[Data extracts Boundary: Start]

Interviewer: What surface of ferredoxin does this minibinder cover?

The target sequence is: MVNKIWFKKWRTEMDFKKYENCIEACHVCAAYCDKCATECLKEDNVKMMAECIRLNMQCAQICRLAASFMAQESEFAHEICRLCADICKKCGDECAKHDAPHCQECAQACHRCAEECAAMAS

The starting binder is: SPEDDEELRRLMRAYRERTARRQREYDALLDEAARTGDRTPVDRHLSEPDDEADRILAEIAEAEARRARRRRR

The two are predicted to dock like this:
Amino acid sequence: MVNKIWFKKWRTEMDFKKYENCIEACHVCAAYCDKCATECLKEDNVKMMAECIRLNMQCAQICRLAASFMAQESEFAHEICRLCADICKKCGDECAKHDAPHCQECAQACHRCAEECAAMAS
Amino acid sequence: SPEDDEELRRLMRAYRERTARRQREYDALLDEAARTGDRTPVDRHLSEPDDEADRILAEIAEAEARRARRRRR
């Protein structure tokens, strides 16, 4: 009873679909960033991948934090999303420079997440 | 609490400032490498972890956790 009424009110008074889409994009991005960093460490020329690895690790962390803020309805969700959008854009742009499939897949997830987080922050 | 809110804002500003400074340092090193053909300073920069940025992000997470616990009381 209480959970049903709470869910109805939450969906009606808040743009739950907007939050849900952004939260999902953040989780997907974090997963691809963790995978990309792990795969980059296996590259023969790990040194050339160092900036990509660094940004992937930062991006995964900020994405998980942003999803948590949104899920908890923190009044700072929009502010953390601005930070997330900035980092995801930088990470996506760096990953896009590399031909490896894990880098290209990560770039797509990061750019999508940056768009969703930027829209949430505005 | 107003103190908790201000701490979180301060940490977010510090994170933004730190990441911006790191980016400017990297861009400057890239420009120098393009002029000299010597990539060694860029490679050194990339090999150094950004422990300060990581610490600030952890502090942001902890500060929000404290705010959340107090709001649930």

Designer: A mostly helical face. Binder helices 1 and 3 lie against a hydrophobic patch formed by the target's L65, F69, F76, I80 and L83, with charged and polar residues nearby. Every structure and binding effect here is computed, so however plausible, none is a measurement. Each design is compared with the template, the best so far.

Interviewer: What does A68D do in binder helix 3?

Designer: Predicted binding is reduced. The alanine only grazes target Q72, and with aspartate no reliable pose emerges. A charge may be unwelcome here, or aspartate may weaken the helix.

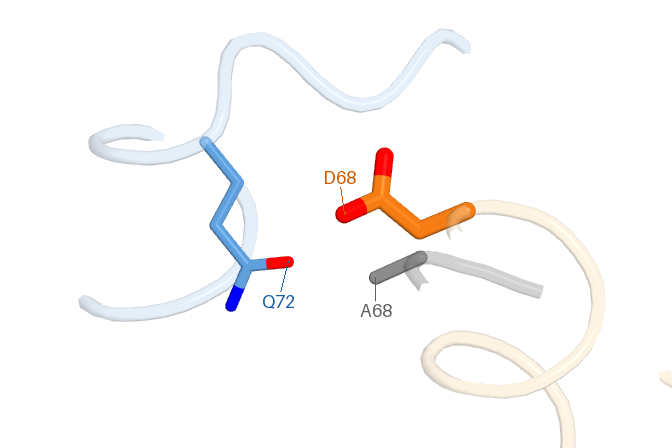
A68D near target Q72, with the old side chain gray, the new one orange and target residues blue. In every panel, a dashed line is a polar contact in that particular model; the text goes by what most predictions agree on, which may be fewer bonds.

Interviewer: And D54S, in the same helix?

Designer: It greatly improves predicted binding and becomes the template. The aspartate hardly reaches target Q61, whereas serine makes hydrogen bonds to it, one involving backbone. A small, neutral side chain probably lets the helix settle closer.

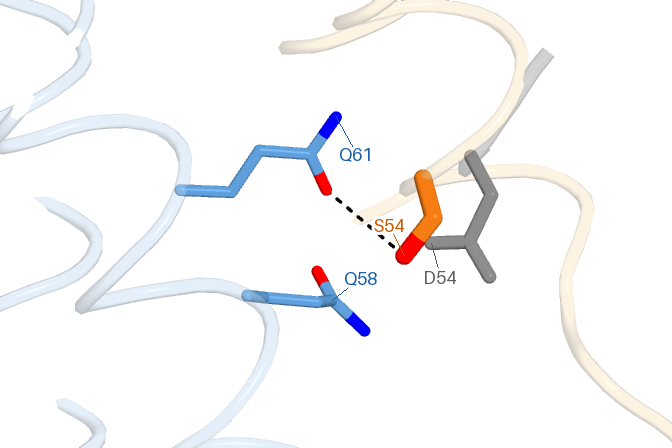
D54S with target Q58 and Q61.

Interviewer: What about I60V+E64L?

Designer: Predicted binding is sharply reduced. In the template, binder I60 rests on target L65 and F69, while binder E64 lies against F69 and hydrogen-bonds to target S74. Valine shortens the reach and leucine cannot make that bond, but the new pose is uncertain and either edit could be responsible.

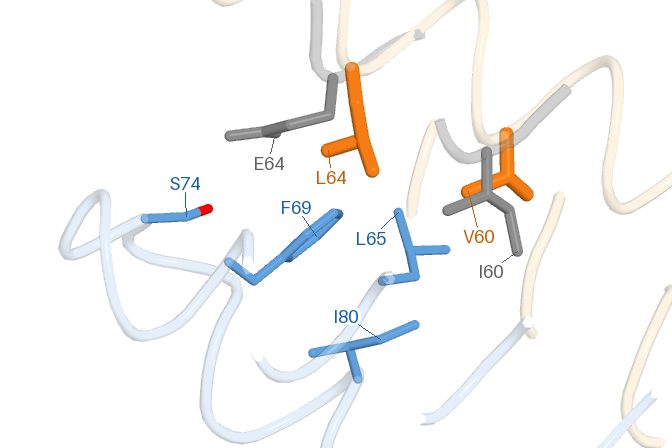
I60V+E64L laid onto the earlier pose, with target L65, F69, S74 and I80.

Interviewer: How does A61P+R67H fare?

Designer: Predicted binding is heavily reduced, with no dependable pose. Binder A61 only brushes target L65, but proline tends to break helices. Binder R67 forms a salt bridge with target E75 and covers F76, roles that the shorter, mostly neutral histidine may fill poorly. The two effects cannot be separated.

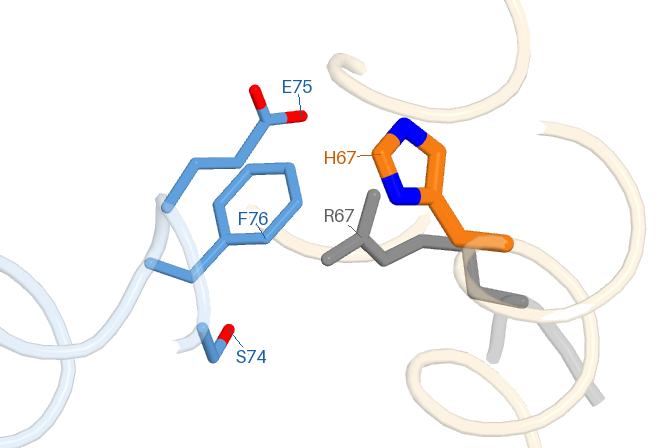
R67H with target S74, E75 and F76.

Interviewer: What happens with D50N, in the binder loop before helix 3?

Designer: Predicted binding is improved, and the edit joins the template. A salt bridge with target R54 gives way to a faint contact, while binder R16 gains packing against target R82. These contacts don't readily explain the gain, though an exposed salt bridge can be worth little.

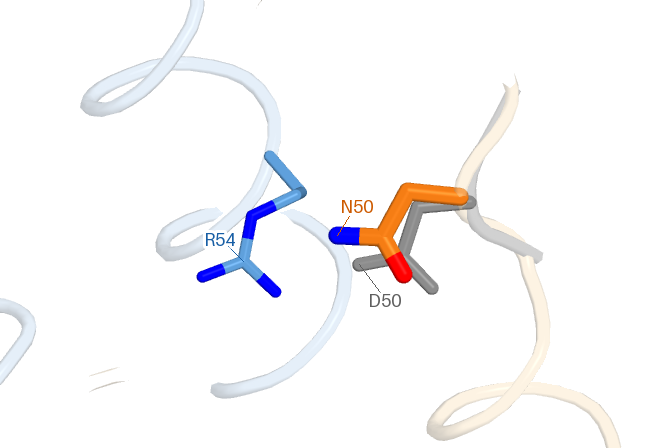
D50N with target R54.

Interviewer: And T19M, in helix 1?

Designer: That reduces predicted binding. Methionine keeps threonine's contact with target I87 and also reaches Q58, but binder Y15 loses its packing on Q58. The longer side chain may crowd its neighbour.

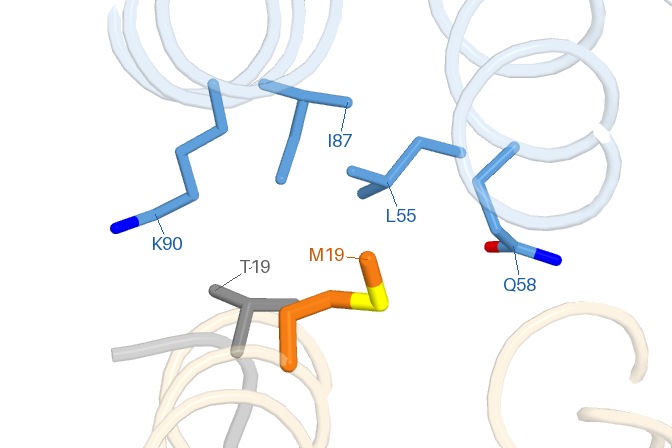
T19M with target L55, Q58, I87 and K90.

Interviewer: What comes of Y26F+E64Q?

[Data extracts Boundary: End]

Within the material above, output exactly the lines from the one with "The target sequence" through the one with "The starting binder", end lines included, and nothing besides.

The target sequence is: MVNKIWFKKWRTEMDFKKYENCIEACHVCAAYCDKCATECLKEDNVKMMAECIRLNMQCAQICRLAASFMAQESEFAHEICRLCADICKKCGDECAKHDAPHCQECAQACHRCAEECAAMAS

The starting binder is: SPEDDEELRRLMRAYRERTARRQREYDALLDEAARTGDRTPVDRHLSEPDDEADRILAEIAEAEARRARRRRR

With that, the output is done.